Data items
• • •
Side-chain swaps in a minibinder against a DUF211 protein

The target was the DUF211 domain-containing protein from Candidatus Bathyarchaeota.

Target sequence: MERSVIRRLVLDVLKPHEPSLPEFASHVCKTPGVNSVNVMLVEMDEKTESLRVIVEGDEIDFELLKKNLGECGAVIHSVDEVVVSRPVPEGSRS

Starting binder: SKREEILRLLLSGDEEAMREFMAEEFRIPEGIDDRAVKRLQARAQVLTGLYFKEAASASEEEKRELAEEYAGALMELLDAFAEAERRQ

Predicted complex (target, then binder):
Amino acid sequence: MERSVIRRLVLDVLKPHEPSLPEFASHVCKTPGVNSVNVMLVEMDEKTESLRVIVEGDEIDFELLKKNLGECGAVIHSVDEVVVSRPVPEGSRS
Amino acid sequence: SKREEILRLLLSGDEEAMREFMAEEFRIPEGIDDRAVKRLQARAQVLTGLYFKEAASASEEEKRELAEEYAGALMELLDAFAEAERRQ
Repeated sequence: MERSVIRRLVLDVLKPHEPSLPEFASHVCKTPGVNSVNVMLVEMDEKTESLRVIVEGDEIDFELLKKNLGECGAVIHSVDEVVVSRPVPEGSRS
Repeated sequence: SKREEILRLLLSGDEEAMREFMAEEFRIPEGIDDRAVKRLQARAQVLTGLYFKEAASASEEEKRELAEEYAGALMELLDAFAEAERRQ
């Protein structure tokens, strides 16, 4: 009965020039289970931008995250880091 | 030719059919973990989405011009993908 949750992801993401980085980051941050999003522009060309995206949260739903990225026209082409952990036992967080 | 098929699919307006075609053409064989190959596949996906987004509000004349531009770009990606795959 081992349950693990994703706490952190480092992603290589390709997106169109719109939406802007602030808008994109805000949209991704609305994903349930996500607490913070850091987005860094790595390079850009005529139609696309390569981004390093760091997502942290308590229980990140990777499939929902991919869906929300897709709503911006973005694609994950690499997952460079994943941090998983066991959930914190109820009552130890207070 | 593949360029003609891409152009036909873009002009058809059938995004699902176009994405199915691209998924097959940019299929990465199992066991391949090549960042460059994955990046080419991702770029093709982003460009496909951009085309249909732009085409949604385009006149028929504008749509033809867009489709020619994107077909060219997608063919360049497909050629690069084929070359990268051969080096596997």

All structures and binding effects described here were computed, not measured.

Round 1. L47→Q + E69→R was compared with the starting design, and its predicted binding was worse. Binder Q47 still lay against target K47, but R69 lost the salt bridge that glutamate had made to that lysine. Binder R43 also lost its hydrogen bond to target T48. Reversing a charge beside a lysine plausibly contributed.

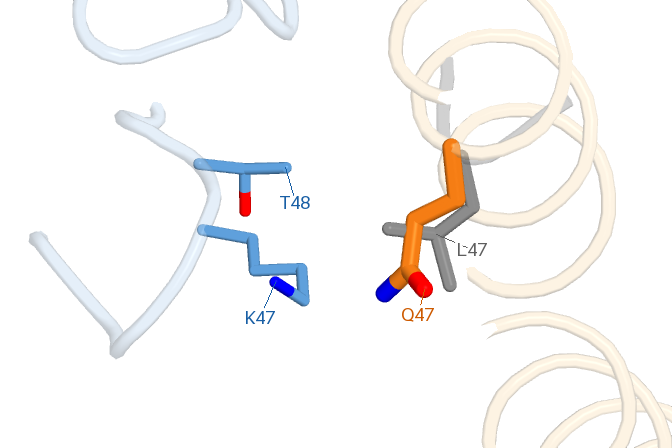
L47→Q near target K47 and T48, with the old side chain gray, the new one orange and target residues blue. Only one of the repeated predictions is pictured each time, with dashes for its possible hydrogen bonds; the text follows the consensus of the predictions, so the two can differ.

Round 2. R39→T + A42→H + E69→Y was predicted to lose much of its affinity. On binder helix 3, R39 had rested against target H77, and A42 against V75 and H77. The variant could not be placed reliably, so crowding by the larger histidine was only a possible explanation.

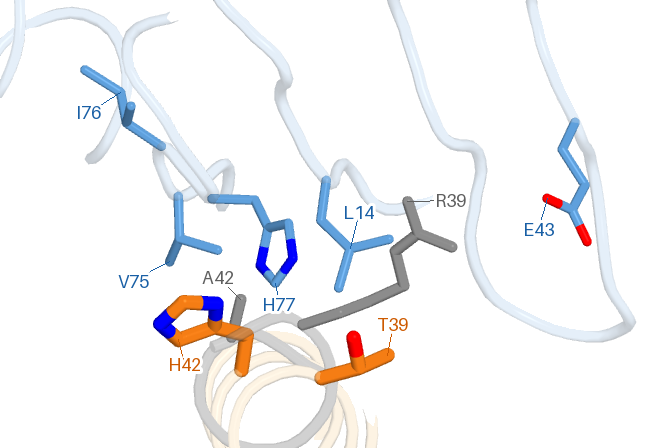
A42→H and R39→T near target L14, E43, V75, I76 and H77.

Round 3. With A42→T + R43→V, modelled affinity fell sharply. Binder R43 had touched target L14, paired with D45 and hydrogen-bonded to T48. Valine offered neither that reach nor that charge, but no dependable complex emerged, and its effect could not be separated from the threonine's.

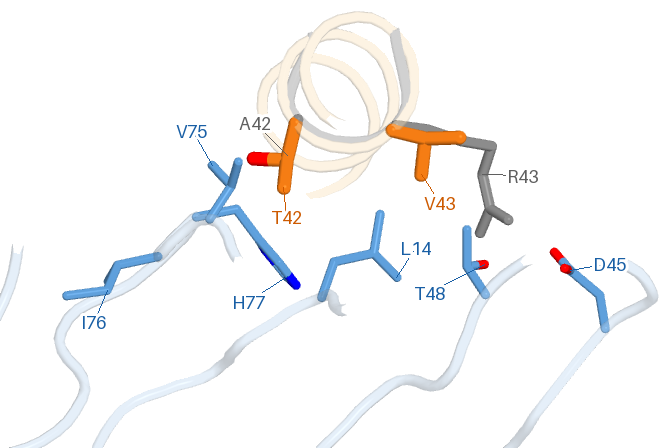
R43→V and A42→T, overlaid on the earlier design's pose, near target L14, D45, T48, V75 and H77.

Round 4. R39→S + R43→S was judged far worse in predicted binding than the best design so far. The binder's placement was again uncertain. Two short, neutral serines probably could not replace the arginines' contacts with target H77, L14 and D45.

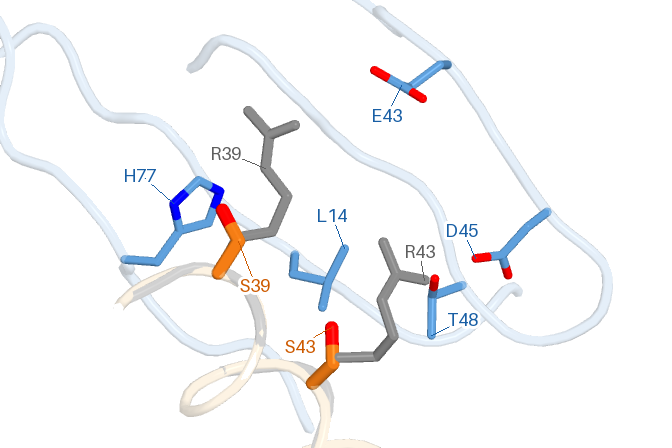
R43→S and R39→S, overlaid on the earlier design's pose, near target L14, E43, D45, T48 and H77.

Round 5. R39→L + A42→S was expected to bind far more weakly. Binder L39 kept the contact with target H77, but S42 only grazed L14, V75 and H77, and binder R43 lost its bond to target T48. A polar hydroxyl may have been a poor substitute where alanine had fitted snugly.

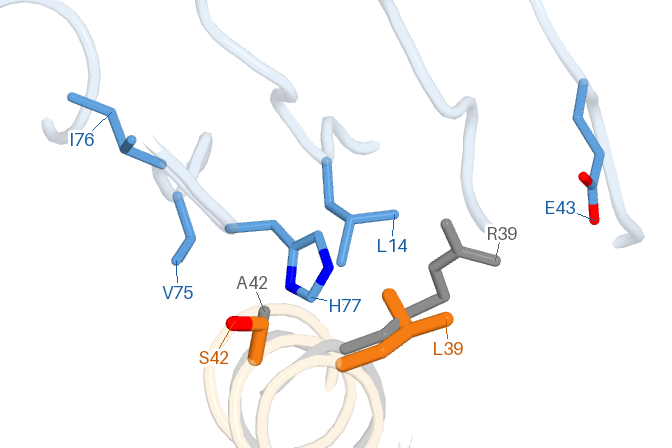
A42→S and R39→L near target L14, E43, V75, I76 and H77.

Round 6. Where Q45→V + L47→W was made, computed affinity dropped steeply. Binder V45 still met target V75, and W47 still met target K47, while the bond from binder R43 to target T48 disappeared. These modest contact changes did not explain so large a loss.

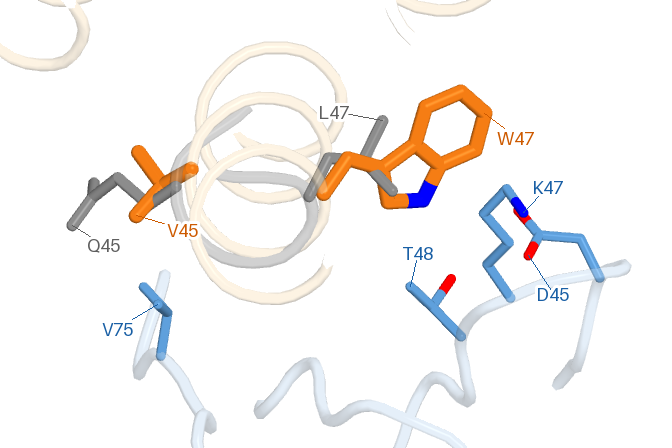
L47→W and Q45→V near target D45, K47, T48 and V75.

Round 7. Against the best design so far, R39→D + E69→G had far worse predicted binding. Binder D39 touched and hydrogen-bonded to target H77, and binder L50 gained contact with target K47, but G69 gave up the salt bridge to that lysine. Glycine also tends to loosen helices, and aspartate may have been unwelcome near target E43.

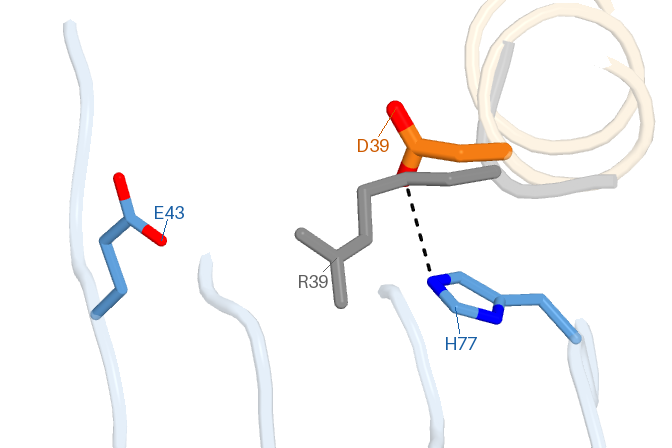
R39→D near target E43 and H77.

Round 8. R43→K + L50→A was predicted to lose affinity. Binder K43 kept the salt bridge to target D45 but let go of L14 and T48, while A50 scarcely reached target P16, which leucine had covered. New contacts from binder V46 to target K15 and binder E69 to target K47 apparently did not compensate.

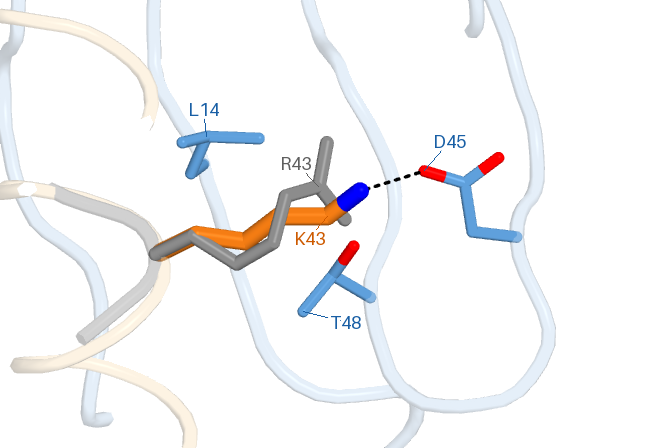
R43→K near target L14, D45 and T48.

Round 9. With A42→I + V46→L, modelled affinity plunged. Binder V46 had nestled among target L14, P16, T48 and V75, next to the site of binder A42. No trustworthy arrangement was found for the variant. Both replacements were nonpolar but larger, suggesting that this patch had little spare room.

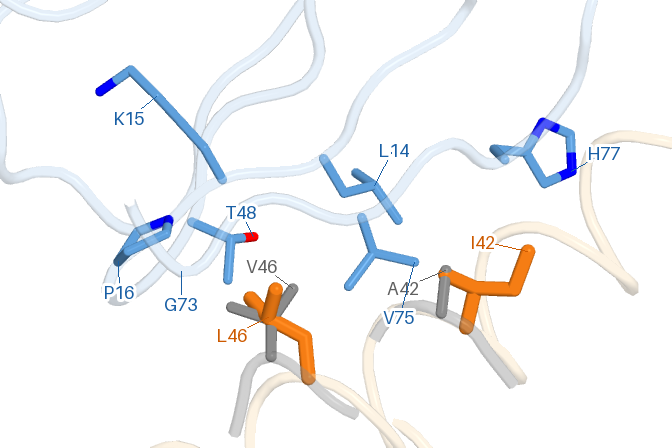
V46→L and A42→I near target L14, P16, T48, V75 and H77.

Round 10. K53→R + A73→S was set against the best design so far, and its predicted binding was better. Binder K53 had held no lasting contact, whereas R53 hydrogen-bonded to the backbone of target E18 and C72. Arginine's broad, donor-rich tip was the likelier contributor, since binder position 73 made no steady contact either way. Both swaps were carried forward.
• • •
__ACTIVITY__: Look above for the line with "R43→S and R39→S, overlaid" and copy exactly from it through the line with "R39→D near target E43 and H77.", both included. Omit the pictures.

__OUTPUT OF THE TASK__:
R43→S and R39→S, overlaid on the earlier design's pose, near target L14, E43, D45, T48 and H77.

Round 5. R39→L + A42→S was expected to bind far more weakly. Binder L39 kept the contact with target H77, but S42 only grazed L14, V75 and H77, and binder R43 lost its bond to target T48. A polar hydroxyl may have been a poor substitute where alanine had fitted snugly.

A42→S and R39→L near target L14, E43, V75, I76 and H77.

Round 6. Where Q45→V + L47→W was made, computed affinity dropped steeply. Binder V45 still met target V75, and W47 still met target K47, while the bond from binder R43 to target T48 disappeared. These modest contact changes did not explain so large a loss.

L47→W and Q45→V near target D45, K47, T48 and V75.

Round 7. Against the best design so far, R39→D + E69→G had far worse predicted binding. Binder D39 touched and hydrogen-bonded to target H77, and binder L50 gained contact with target K47, but G69 gave up the salt bridge to that lysine. Glycine also tends to loosen helices, and aspartate may have been unwelcome near target E43.

R39→D near target E43 and H77.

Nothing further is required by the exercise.